W Suminie (gm. Tarnawatka) naliczyliśmy ok. 70 gospodarstw. Wieś rozrzucona jest wzdłuż krajowej 17. Miejscowi twierdzą, że kierowcy są tutaj bardziej lekkomyślni niż na innych odcinkach. Dlaczego?
- Droga we wsi jest szeroka i prosta, ale za to zbudowano ją między dwoma pagórkami - tłumaczy Kurzyński. - Kierowcy nabierają rozpędu i nie hamują. Na nic się zdają znaki ograniczające prędkość i jakieś czarne punkty. Pędzą na złamanie karku! Efekty są naprawdę tragiczne.
Ostatni wypadek wydarzył się w nocy z soboty na niedzielę. Kierowca tira stracił panowanie nad kierownicą i razem z dwoma przyczepami wyładowanymi płytami meblowymi wpakował się w rów. Przy okazji skosił znak ograniczający prędkość i rozrył kołami skarpę, na której niedawno położono chodnik.

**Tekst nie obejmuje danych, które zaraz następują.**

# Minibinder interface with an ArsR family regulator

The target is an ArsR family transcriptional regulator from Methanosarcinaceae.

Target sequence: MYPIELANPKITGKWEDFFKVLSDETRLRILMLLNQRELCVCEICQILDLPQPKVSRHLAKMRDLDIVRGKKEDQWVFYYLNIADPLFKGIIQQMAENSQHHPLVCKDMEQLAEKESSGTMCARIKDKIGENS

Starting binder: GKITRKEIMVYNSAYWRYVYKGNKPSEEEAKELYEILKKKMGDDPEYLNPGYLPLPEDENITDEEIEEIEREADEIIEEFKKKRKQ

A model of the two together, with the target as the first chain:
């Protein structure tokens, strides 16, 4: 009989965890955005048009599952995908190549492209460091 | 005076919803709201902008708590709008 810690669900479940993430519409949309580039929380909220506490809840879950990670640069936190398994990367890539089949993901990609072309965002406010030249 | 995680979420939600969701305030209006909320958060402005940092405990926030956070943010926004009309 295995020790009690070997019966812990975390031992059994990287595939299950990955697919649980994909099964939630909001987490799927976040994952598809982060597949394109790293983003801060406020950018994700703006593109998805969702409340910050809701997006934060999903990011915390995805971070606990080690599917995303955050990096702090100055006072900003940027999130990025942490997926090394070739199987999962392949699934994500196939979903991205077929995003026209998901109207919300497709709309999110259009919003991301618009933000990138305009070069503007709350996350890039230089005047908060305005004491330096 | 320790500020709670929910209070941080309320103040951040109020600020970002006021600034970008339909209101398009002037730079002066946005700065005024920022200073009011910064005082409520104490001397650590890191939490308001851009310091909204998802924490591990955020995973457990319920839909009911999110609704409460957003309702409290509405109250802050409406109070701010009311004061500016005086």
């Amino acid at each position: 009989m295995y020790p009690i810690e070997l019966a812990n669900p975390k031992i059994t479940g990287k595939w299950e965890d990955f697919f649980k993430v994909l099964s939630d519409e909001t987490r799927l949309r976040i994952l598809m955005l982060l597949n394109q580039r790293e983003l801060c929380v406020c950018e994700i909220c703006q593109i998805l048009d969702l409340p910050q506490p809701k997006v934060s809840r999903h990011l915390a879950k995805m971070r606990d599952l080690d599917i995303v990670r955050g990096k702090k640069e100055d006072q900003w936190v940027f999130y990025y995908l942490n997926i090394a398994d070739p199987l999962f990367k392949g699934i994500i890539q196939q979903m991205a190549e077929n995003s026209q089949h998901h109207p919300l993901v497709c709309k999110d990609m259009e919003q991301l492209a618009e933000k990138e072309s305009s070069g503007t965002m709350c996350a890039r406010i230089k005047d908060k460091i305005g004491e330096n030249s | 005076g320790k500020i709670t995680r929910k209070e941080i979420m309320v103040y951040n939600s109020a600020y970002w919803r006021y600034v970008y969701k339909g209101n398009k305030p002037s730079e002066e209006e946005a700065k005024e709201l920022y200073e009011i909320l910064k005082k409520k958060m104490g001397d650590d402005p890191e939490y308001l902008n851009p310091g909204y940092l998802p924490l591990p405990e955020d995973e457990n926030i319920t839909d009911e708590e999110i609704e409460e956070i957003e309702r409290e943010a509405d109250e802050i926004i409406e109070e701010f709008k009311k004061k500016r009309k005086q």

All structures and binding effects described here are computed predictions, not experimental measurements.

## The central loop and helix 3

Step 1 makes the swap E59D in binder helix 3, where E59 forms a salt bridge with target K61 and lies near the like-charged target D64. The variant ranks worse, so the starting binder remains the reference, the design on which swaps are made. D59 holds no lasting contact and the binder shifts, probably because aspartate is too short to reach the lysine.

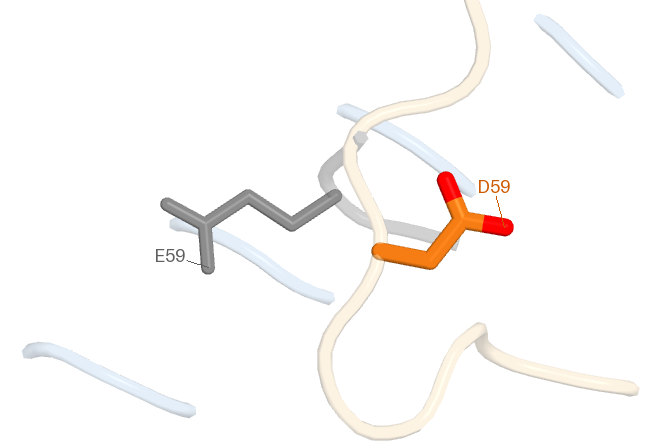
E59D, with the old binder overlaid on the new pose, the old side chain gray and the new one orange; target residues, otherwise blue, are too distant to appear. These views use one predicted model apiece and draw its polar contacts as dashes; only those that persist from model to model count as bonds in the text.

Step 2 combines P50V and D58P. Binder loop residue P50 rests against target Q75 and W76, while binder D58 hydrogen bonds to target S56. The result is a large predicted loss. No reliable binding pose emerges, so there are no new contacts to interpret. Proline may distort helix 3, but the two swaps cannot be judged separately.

Ofiar na szczęście nie było. Specjalny dźwig wyciągnął pojazd z rowu dopiero wczoraj. Ruch na trasie zamknięty był przez kilka godzin. Policja organizowała objazdy. Miejscowi patrzyli na to wszystko bez pobłażliwości.

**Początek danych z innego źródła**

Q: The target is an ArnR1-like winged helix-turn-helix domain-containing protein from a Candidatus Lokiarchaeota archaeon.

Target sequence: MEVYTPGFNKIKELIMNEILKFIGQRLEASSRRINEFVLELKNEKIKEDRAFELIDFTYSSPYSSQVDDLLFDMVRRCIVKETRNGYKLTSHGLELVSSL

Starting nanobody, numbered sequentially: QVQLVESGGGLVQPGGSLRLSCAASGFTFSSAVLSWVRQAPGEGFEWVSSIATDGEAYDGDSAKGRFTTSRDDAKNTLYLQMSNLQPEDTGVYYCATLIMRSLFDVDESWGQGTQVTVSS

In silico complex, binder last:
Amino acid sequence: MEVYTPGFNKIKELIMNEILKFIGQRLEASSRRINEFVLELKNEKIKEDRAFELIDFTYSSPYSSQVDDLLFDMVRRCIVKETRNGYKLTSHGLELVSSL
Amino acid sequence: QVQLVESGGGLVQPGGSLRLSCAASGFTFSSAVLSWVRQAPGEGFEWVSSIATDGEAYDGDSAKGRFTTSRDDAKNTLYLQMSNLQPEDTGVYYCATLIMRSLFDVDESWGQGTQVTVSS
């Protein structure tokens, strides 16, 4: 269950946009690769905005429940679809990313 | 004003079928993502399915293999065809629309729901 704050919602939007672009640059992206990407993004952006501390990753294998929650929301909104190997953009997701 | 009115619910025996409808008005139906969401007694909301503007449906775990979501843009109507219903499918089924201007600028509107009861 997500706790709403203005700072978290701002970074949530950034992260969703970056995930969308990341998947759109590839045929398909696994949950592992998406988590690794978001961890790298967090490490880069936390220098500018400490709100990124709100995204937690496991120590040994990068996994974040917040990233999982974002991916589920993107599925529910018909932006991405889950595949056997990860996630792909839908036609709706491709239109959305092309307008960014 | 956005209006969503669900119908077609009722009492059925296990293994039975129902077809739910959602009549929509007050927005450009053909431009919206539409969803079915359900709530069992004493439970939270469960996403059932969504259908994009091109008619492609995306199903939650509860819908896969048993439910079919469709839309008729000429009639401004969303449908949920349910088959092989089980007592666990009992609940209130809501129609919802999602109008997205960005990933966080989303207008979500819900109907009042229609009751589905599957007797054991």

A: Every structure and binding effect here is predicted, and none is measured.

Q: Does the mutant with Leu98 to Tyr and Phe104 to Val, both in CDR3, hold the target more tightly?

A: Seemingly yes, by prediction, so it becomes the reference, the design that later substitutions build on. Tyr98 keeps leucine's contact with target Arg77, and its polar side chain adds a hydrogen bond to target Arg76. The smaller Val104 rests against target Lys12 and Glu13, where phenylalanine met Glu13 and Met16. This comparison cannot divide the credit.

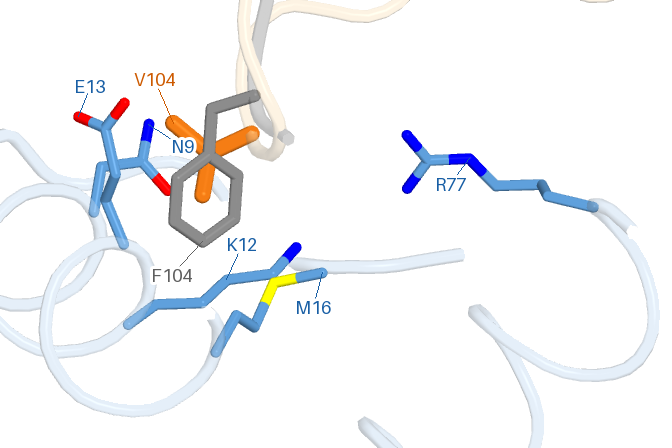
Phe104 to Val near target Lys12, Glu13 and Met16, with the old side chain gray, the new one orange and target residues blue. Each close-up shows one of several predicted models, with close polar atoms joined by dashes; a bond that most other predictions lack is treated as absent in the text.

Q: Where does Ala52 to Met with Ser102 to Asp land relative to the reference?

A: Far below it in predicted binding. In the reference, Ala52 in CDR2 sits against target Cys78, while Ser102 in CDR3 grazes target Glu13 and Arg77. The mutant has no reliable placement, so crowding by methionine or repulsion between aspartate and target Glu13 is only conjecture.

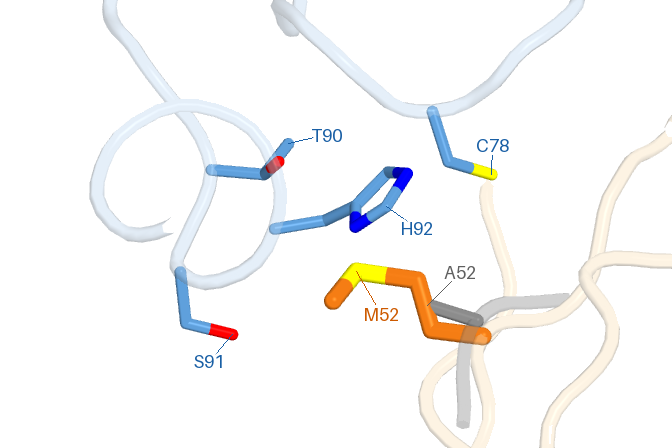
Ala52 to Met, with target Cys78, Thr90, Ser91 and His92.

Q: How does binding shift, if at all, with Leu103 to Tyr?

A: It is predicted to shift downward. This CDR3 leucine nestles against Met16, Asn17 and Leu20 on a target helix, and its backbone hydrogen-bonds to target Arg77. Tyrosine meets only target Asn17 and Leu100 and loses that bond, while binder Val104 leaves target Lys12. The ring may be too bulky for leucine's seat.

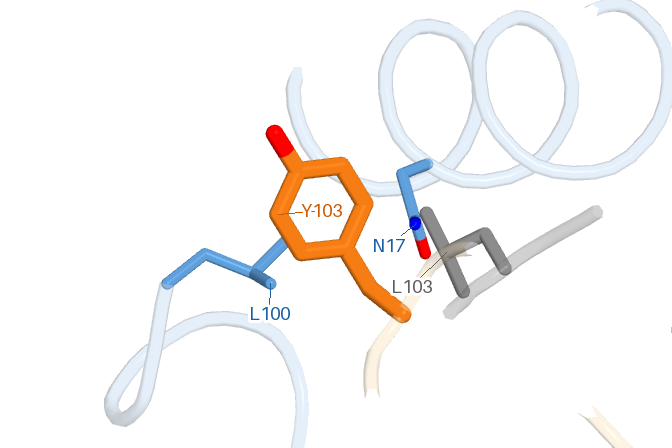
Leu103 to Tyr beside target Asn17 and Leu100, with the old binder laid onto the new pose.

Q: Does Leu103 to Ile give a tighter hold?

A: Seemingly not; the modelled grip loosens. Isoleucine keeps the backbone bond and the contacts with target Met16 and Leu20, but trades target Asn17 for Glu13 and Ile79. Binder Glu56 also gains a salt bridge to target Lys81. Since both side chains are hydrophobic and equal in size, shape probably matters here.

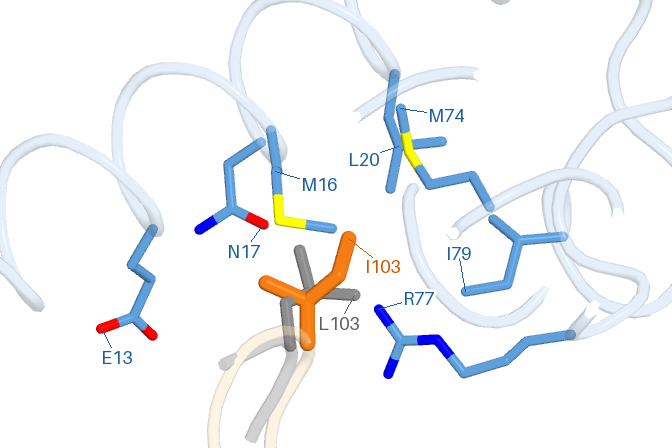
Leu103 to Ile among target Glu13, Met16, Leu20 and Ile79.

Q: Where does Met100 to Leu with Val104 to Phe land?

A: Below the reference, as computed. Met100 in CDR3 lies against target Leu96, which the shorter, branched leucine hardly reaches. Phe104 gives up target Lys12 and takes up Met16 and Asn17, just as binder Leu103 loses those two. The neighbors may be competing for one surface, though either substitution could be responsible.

- We wsi jest chodnik, ale i na nim jak widać nie jest bezpiecznie - denerwuje się Sebastian Bednarz z Sumina. - A do Tarnawatki ludzie chodzą od nas na piechotę, poboczem drogi. Bo tam jest ośrodek zdrowia, szkoły i Urząd Gminy. Nasi włodarze powinni tam wybudować chodnik, a policja postawić patrole i fotoradary. Bez tego nic się nie zmieni.
Marian Szałapski, sekretarz UG w Tarnawatce tłumaczy, że nowy chodnik może wybudować Generalna Dyrekcja Dróg Krajowych i Autostrad, nie gmina.
- Wiele razy prosiliśmy o to i teraz wystąpimy z podobnym wnioskiem - zapewnia. - Także policję prosiliśmy o postawienie większej liczby patroli w tym miejscu. Jednak jeśli kierowcy nie będą jeździć ostrożniej, niewiele to pomoże. Niedawno ustawiliśmy w tej wsi tzw. czarny punkt. Kosztował ok. 300 tys. zł, ale brawury piratów drogowych nie ostudził.
Urzędnik uważa, że sprawa w końcu się rozwiąże, ale trzeba poczekać do 2012 roku. - Wtedy zostanie wybudowana obwodnica 17, która ominie także Sumin i ruch będzie mniejszy - tłumaczy Szałapski.
Tir leżał w rowie od soboty i drażnił miejscowych. - U nas takie widoki, to chleb powszedni - oburza się Jóżef Kurzyński. Zawalidrogę udało się usunąć dopiero dziś.